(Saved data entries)
• • • • • • •

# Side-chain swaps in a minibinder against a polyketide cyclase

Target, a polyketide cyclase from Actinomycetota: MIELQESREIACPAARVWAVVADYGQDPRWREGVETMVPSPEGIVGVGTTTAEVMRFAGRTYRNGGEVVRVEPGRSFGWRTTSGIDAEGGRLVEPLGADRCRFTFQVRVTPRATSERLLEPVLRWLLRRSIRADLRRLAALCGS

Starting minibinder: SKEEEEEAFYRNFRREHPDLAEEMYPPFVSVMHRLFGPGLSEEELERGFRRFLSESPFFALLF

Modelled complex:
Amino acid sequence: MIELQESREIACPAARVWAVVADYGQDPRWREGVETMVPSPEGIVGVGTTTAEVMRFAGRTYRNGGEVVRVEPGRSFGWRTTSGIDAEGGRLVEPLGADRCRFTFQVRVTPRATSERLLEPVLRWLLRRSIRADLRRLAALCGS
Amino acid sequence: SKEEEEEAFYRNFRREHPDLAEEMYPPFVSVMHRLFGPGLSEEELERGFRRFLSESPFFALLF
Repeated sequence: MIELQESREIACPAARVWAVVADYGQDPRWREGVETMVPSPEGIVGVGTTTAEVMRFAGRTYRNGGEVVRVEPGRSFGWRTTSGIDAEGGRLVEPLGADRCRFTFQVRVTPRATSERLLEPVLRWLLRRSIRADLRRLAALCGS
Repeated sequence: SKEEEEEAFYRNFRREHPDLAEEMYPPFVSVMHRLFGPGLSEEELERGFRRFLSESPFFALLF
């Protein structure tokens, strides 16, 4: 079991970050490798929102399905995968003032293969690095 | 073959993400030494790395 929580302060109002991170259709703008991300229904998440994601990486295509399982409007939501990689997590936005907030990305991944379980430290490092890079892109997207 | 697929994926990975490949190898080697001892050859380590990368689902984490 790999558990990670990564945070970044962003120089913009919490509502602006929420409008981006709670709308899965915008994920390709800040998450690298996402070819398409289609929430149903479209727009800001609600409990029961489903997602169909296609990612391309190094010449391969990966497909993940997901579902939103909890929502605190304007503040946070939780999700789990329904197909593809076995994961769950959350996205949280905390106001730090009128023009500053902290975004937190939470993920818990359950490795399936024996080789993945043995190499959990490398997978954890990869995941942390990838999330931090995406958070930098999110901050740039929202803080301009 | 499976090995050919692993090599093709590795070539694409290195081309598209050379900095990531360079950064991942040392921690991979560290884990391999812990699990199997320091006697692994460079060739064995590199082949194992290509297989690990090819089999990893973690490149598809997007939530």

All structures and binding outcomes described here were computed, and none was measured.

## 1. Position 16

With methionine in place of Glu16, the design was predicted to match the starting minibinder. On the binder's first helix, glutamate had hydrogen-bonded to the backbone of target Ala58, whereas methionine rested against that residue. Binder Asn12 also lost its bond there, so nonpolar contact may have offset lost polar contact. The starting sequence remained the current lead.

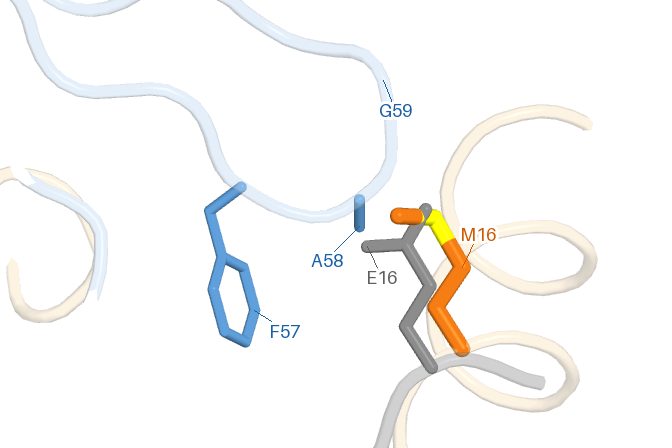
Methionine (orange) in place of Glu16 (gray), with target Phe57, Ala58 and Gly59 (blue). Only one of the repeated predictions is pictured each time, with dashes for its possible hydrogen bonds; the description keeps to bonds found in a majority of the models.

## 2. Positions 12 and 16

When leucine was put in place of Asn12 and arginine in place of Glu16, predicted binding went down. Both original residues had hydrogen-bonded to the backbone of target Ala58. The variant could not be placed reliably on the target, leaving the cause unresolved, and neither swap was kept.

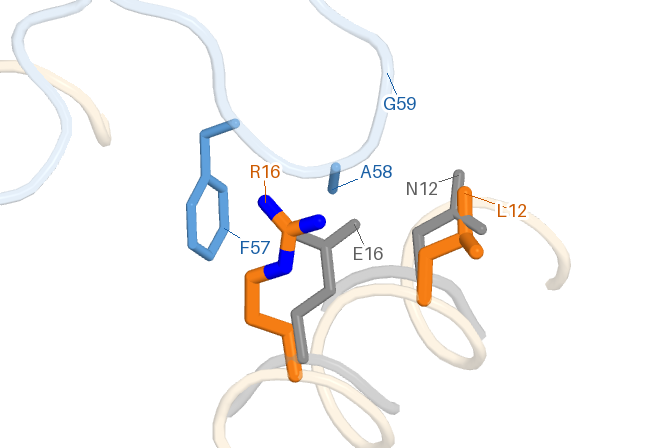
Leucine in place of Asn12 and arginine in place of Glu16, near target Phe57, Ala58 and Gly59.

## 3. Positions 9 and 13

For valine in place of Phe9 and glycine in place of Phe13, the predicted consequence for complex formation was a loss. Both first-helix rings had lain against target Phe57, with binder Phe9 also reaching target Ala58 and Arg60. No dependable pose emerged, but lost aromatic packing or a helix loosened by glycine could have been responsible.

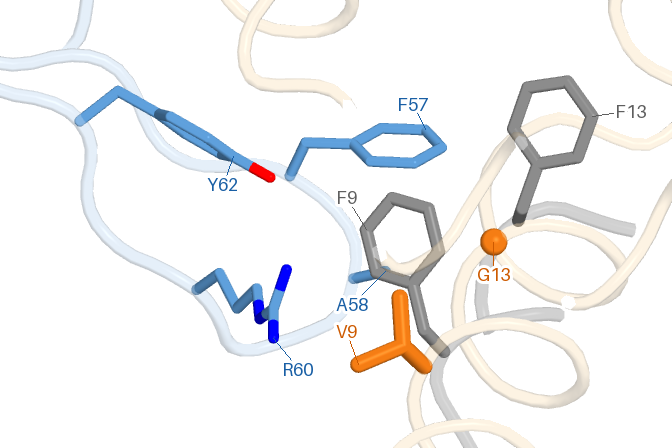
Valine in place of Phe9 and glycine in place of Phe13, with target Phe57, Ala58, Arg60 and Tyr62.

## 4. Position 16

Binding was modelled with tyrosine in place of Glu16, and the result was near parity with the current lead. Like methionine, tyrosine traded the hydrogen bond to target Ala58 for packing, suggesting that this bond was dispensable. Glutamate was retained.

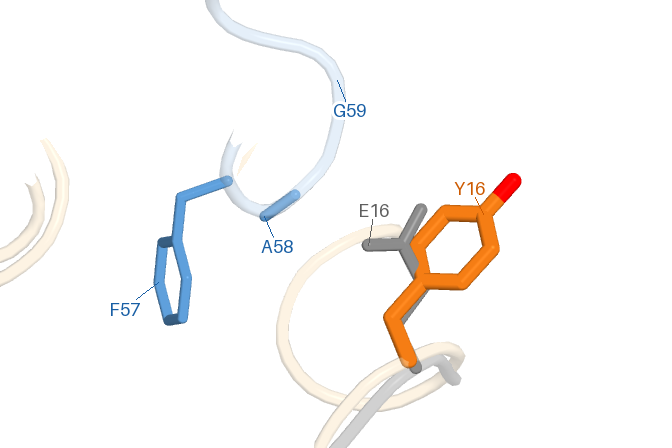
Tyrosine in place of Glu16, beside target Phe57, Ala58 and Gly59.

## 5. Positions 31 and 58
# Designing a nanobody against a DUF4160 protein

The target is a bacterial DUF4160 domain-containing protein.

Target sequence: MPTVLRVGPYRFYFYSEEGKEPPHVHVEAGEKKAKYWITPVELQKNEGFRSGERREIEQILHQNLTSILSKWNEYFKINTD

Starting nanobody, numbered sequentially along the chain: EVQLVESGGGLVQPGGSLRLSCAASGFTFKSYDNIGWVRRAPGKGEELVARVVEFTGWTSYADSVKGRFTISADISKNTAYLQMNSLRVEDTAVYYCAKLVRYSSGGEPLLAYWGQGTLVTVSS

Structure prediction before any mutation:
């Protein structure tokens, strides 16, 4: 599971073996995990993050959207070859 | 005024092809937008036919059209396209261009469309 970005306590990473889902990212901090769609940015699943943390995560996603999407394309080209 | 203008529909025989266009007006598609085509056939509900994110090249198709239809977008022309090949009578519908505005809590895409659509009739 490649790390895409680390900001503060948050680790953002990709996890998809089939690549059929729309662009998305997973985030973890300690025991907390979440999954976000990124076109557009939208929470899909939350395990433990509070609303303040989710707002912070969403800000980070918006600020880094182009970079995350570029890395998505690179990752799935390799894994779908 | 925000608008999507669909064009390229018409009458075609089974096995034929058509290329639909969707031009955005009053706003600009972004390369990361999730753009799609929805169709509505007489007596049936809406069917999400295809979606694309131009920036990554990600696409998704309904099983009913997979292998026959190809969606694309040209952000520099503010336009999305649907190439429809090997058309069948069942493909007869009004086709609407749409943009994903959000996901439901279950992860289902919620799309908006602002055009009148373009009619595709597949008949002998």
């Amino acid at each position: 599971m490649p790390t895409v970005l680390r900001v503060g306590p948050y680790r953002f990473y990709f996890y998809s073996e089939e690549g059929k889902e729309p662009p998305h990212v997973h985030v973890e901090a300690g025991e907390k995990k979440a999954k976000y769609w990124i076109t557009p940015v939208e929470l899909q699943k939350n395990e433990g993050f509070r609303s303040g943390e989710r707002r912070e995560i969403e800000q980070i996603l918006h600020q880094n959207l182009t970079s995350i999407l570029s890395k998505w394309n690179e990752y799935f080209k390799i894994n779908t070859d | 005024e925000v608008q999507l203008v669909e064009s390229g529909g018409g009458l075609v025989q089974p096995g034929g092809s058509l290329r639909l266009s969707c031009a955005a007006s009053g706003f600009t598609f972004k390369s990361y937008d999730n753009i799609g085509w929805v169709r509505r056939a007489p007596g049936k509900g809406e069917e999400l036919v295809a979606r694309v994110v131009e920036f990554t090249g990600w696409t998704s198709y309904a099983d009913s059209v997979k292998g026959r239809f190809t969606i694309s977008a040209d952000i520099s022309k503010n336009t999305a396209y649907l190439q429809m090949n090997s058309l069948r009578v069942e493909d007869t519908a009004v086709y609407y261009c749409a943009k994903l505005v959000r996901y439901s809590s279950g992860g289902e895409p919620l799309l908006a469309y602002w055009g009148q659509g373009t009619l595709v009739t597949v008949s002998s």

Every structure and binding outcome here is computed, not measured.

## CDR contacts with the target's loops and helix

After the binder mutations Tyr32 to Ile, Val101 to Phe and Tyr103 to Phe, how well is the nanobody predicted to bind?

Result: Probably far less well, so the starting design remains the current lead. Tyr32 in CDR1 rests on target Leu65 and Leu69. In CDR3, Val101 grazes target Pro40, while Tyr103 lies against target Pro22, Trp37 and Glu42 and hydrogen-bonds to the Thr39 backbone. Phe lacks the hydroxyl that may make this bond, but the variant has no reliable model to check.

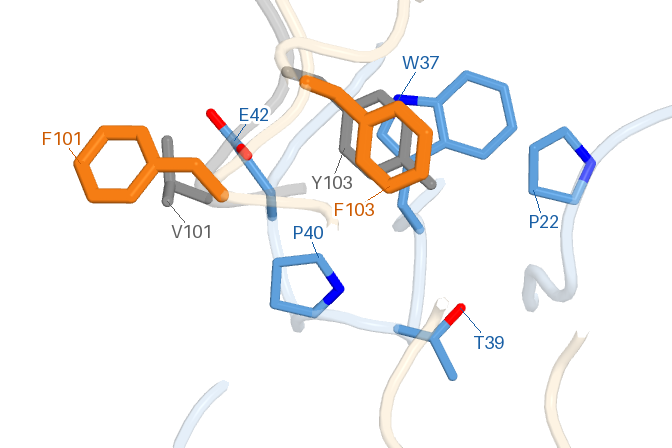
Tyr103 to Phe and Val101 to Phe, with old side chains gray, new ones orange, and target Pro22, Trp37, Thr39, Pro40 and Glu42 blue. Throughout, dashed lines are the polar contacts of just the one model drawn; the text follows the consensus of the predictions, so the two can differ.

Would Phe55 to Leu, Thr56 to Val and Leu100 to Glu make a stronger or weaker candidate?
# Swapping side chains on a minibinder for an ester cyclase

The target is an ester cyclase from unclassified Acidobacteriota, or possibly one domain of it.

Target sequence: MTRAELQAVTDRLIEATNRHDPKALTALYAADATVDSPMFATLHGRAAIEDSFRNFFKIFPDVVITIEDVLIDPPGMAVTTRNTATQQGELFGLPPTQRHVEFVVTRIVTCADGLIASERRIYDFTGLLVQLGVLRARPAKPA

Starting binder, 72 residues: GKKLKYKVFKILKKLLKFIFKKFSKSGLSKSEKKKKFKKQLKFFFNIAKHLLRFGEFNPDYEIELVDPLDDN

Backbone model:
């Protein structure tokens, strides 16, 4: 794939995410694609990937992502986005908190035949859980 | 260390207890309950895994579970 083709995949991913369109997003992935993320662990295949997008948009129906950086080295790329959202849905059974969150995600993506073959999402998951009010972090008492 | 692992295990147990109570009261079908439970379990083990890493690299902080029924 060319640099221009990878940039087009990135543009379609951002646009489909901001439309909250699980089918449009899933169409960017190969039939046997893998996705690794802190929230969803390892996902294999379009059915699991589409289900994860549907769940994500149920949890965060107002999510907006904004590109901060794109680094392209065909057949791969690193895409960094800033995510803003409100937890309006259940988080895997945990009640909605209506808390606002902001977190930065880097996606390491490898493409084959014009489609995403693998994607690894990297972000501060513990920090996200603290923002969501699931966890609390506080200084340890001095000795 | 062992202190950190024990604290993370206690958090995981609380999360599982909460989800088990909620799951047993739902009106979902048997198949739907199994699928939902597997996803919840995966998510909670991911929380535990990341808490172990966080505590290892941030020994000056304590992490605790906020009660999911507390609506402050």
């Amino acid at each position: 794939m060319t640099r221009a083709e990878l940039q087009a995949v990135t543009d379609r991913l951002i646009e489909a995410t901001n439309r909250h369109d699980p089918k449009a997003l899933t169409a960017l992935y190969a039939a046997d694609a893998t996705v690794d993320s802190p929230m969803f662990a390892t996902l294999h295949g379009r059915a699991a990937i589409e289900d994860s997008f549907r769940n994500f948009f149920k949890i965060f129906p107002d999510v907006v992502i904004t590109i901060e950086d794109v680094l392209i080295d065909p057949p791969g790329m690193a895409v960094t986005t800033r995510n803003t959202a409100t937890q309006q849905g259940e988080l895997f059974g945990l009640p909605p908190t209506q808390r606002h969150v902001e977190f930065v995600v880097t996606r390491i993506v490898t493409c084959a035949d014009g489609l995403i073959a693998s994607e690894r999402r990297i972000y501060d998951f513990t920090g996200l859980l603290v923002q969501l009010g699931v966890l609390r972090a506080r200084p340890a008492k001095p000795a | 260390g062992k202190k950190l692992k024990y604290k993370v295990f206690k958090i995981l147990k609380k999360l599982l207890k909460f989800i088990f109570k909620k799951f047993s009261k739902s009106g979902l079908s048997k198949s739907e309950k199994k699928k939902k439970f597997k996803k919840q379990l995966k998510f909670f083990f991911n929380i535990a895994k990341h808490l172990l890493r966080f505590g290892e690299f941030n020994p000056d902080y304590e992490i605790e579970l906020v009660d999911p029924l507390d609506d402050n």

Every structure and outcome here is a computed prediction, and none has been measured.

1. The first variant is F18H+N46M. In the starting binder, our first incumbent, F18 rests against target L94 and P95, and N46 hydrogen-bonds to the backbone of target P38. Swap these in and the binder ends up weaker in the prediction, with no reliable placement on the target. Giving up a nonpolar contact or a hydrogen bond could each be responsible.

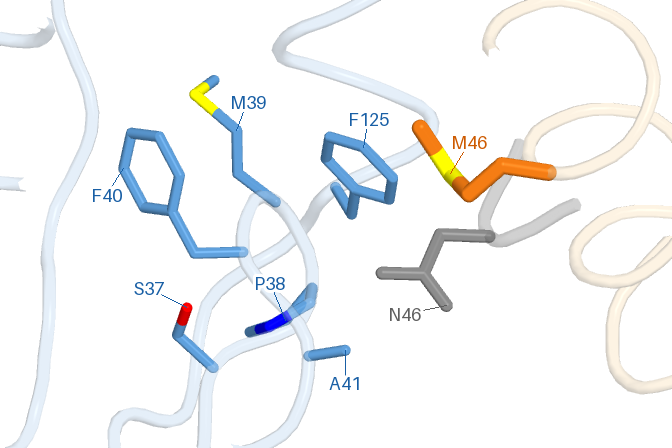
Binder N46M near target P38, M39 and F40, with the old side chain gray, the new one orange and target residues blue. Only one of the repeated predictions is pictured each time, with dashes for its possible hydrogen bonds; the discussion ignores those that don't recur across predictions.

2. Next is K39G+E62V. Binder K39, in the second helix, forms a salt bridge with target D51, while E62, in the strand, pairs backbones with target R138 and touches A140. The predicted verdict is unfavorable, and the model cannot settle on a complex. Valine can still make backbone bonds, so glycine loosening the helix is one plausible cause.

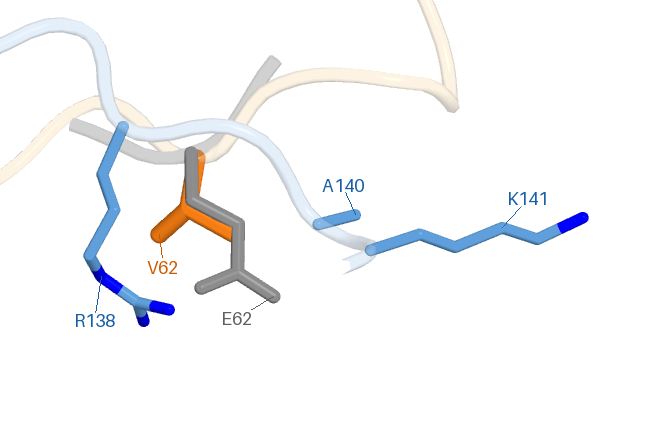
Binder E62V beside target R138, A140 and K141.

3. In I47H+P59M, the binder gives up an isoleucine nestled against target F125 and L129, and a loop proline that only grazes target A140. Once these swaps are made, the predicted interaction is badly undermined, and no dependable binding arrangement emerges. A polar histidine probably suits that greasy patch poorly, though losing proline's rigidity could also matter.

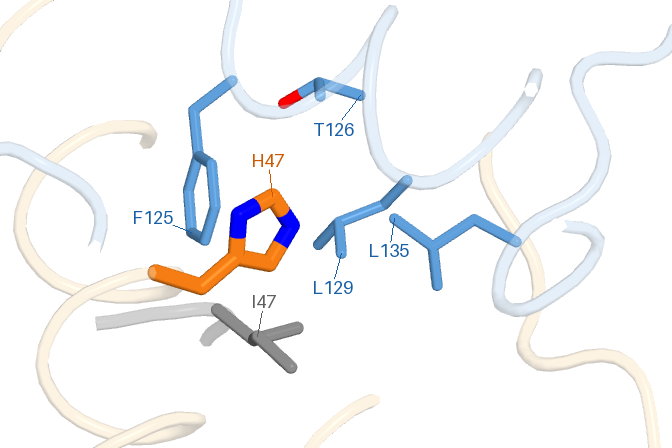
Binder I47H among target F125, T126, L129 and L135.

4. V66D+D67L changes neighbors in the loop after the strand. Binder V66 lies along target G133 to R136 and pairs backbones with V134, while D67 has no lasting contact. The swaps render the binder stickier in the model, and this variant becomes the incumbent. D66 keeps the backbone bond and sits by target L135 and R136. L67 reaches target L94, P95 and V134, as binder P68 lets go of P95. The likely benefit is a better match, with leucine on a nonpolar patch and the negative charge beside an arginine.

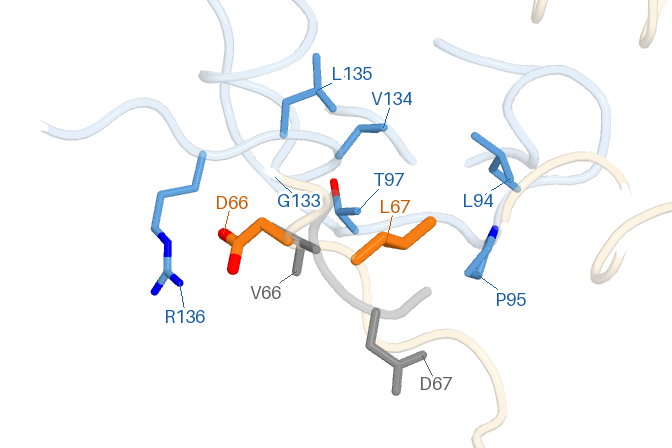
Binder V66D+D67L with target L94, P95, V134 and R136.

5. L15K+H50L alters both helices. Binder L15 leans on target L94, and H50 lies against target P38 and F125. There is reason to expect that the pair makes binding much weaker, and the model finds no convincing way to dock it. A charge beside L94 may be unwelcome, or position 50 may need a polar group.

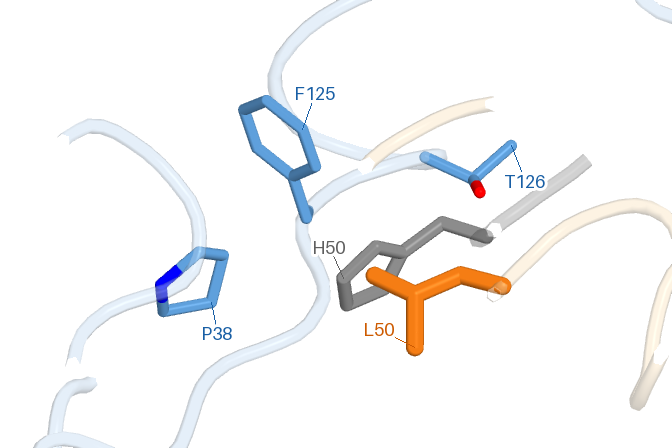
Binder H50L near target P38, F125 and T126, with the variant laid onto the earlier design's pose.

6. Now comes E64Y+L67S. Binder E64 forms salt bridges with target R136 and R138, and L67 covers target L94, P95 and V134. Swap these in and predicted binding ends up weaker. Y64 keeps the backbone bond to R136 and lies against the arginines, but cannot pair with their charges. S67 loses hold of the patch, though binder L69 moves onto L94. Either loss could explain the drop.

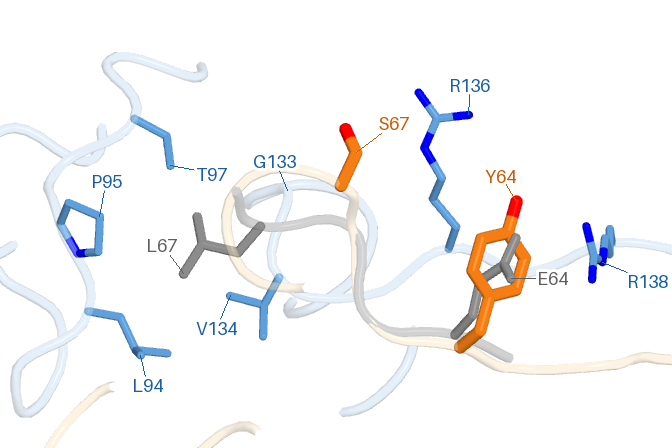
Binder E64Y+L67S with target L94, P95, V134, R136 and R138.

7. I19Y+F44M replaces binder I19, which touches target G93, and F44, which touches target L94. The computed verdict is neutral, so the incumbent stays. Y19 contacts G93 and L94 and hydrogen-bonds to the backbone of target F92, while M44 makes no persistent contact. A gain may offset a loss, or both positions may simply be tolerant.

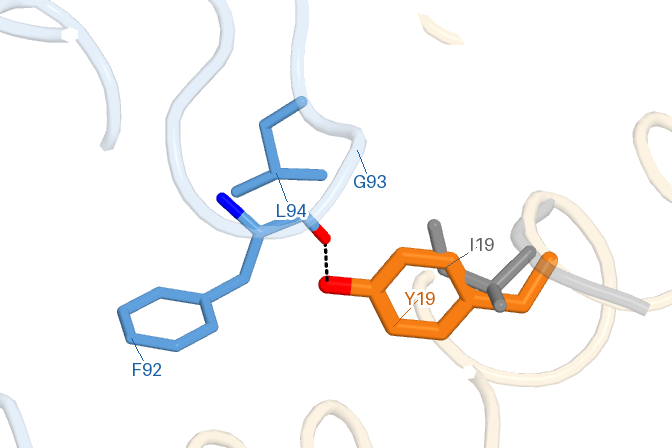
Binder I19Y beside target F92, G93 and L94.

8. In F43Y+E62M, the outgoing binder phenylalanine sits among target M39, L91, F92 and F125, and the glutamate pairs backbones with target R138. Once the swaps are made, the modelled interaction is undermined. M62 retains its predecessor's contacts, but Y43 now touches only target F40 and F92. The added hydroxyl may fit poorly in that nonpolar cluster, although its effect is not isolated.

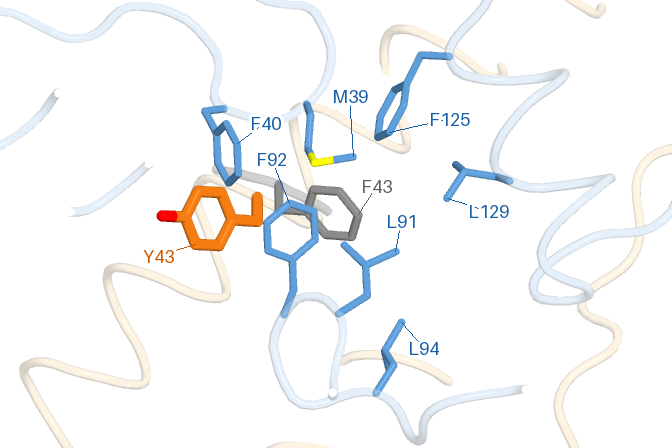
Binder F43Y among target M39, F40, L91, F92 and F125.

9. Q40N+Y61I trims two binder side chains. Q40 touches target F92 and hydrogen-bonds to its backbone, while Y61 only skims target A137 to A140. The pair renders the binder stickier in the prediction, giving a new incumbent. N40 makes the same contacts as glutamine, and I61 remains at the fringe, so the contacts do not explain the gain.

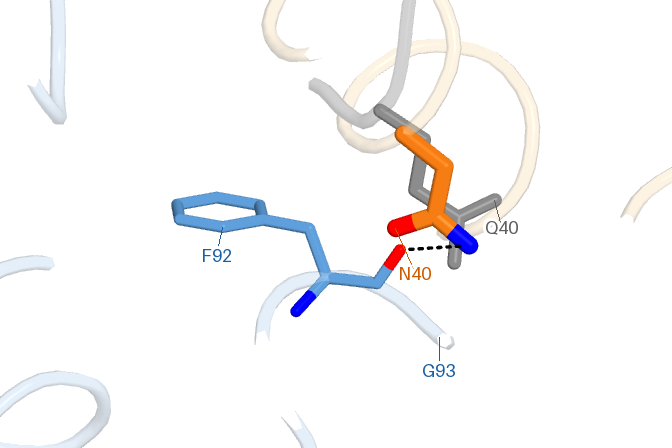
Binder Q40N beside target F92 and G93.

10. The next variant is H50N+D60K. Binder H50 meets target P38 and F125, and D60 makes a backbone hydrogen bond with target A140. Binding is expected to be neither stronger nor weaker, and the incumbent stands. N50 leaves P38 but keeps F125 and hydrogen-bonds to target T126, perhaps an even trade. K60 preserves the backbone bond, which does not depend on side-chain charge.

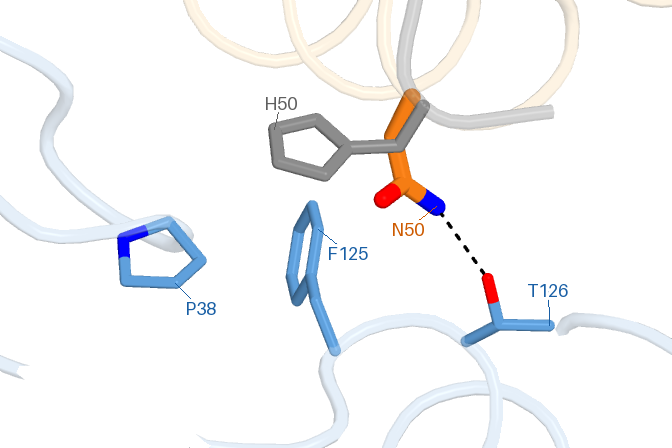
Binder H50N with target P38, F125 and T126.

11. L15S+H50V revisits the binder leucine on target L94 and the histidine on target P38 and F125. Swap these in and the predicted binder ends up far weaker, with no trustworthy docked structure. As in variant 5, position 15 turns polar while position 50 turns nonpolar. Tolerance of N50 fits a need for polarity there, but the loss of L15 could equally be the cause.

• • • • • • •

» WORK REQUIRED
Starting at the line above that holds "8. In F43Y+E62M, the", return each line up to and including the one that holds "Binder F43Y among", exactly as written, minus any pictures.

» RESULT OF THIS TASK
8. In F43Y+E62M, the outgoing binder phenylalanine sits among target M39, L91, F92 and F125, and the glutamate pairs backbones with target R138. Once the swaps are made, the modelled interaction is undermined. M62 retains its predecessor's contacts, but Y43 now touches only target F40 and F92. The added hydroxyl may fit poorly in that nonpolar cluster, although its effect is not isolated.

Binder F43Y among target M39, F40, L91, F92 and F125.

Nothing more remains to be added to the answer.